Галина сидела в голове стола, и когда обращались к ней, только поднимала глаза и не понимала, что хотели от нее. Отчим же, привыкший (дома) к послеобеденным снам, перешел в кресло и, казалось, дремал в нем. Старческое лицо его было как будто спокойным, но Дементий, время от времени бросавший на него взгляды, видел, что в душе отца происходила какая-то тяжелая и принудительная работа. Он видел, что отца мучительно занимало что-то, что (в представлении Дементия) было не столько связано с похоронами и горем, как вытекало из этих похорон и горя и наталкивало на определенные размышления; это были те общие мысли о существе жизни, которые, сколько Дементий знал отца, всегда в трудные минуты занимали его. "Неблагополучие мое есть неблагополучие общества, потому что неблагополучие общества есть не что иное, как отраженная сумма неблагополучий отдельных людей", - так нравоучительно (и возвышенно) любил иногда сказать себе старый Сухогрудов (и о чем отдаленно и перефразированно вспомнилось теперь Дементию). "А не лучше ли подумать бы о Галине? Нельзя же ее одну оставить в Москве, - сейчас же возразил он отцу, задав вместе с тем себе этот вопрос, на который так ли, иначе ли, но, он чувствовал, придется отвечать ему.
– Да и ей что бы не жить? С Лукиным, с чертом-дьяволом, раз выбрала, а то... ни себе счастья, ни другим радости", - сказал он уже о сестре, придерживаясь той своей упрощенной схемы, по которой, если бы Галина вовремя прислушалась к нему или отцу, ни у кого не было бы сейчас этих хлопот и волнений. Он находил в несчастье сестры только то, что этого несчастья могло бы не быть; и точно так же думал о Галине отчим, мнение которого (несмотря на жалость и любовь к пей) еще более соединено было теперь в слове "дура" и в том прибавлении к нему, что если своего ума нет, то хоть пользовалась бы отцовским. "Обвиняй не обвиняй, а дело совершено, - думал он, вскидывая жесткий прищуренный взгляд на нее, - Осудят одного, выбросят с кресла другого, ну а ты... с чем? Пустота". И в то время как отворачивал от нее глаза, по тем провалам памяти, которые все чаще теперь, с годами, обнаруживались у старого Сухогрудова, забывал о ней (и о поминках) и переносился как раз в ту область размышлений о существе жизни, о которой, глядя на него, и догадывался Дементий.

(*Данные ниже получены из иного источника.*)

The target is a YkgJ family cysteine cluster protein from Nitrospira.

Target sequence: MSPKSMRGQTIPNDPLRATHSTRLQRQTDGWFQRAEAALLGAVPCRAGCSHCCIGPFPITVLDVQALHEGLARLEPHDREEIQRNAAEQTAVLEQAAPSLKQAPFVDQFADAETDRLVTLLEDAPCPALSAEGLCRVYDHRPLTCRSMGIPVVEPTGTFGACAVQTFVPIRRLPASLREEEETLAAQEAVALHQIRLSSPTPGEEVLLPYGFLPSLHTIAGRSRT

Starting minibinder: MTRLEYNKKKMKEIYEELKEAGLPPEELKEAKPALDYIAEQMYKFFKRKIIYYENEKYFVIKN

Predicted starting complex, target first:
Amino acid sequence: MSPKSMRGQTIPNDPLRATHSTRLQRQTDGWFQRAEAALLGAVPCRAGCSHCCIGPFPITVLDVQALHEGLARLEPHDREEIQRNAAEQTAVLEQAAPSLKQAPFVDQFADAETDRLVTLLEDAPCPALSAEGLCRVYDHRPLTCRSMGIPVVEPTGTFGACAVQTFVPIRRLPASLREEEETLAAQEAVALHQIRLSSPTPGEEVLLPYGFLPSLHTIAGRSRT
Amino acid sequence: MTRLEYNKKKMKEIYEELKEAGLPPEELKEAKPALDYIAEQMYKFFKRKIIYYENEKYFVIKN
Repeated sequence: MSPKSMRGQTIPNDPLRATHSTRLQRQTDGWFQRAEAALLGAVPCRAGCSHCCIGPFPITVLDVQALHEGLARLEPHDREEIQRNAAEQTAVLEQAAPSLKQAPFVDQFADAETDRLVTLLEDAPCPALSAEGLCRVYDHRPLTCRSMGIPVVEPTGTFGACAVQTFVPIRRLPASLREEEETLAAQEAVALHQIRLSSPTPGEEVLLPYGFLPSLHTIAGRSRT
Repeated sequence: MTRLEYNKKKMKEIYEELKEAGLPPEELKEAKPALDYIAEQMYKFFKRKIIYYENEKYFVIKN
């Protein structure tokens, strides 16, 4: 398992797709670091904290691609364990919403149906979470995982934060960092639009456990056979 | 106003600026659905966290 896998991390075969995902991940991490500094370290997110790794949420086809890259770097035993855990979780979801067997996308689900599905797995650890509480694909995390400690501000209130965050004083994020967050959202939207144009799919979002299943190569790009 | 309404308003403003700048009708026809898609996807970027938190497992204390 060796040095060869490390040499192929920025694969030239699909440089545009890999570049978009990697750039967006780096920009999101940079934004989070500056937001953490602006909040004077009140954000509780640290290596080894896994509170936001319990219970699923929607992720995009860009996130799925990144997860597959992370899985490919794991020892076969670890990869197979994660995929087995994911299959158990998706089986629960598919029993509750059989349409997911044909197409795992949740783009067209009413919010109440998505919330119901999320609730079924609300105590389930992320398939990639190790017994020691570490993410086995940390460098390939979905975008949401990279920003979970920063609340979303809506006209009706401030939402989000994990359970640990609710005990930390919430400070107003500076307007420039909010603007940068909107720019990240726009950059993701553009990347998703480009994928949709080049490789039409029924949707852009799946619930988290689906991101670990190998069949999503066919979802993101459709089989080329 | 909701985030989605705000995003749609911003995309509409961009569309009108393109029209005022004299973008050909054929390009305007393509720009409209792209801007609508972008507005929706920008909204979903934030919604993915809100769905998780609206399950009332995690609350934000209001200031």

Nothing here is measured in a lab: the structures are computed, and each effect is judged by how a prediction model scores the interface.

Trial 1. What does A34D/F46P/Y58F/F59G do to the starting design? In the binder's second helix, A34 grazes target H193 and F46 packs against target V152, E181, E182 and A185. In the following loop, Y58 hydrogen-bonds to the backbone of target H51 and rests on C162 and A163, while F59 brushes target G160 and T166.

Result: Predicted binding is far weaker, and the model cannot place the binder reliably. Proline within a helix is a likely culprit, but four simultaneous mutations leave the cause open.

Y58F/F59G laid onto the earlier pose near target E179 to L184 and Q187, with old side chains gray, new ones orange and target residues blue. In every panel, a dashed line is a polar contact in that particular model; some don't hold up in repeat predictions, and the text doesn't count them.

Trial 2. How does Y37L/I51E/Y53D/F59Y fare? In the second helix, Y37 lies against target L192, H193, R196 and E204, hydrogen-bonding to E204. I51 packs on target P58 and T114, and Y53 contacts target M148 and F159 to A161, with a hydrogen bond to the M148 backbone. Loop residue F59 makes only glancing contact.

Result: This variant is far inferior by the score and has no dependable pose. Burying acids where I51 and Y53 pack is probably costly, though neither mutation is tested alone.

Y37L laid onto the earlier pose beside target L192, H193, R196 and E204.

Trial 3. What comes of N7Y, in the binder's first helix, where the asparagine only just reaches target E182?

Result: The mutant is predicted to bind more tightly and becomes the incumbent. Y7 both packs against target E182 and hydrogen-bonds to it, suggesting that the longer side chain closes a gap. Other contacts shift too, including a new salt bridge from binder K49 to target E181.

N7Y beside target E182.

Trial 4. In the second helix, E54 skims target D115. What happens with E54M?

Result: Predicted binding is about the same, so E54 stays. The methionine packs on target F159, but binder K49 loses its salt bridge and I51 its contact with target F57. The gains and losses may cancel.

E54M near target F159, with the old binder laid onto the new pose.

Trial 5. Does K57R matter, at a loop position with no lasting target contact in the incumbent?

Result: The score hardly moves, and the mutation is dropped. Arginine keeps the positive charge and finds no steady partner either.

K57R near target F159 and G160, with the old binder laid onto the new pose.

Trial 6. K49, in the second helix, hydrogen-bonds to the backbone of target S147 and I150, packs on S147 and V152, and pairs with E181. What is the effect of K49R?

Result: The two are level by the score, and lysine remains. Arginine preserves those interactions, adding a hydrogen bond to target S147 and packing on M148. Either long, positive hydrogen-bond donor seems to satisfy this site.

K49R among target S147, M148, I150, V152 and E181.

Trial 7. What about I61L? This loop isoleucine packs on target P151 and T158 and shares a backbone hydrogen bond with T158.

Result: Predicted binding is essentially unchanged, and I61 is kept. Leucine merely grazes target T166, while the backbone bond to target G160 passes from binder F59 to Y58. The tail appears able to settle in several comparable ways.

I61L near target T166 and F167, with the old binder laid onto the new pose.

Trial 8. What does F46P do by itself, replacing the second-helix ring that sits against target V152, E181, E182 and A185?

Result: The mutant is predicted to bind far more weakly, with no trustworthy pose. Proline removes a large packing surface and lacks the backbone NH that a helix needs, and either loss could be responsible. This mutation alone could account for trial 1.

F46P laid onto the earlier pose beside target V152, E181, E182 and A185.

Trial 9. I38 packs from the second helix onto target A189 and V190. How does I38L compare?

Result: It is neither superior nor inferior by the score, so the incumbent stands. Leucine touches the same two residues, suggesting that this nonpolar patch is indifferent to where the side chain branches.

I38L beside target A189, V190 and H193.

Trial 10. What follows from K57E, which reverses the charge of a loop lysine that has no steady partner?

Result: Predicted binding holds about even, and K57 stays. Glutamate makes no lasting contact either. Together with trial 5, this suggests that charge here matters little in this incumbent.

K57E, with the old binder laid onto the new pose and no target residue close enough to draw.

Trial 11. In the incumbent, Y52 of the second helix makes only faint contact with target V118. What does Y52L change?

Поводом же для этих размышлений было событие, на которое никто из родственников не обратил внимания. Накануне похорон, пока еще все ждали приезда Дементия и не забирали гроб с телом Юрия из морга, старик Сухогрудов решил навестить одного из своих прежних знакомых - Петра Горюнова, бывшего работника обкома, который занимал теперь здесь, в Москве, немалую должность. Никакой определенной цели у Сухогрудова к нему не было, а просто по памятп, что Горюнов в свое время поддержал одно из начинаний Мценского райкома, хотелось, во-первых, повидаться с ним и, во-вторых, подышать той атмосферой перемен (по отношению к деревне), которая так чувствовалась всеми в Мценске и Поляновке и о которой хотелось узнать, как все было здесь, наверху, то есть насколько серьезно и в государственных масштабах планировалось дело. Сухогрудову хотелось не из своих соображений, не из соображений Лукина, а из первых, как говорится, рук получить сведения о том, какие возможности открывались теперь перед сельскими районами; но, просидев около часа у Горюнова и выйдя из его кабинета, он чувствовал себя так, словно не только не узнал ничего нового, по был еще более запутан в тех своих представлениях, что важно и нужно было сейчас деревне. К внешней стороне, как Горюнов принял его, у Сухогрудова не было претензий; соблюдено было как будто все вплоть до чая и сушек (тех особенных, какие всегда подаются в высоких кабинетах); но как только разговор заходил о том важном, что хотел узнать Сухогрудов, он видел, что Горюнов был как будто стеснен чем-то. Был как будто стеснен теми обстоятельствами, которые (как о том хорошо знал старый Сухогрудов) происходят либо оттого, что под тобой качается стул, либо оттого, что вдруг, в то время как все будто согласовано со всеми и должно быть утверждено, наверху останавливается кем-то и происходит заминка, дело повисает в воздухе, и никто и ничего определенного уже не может сказать о нем. Это-то второе и настораживало Сухогрудова и вызывало те странные сомнения, которые он как раз и старался сейчас (на поминках) объяснить себе.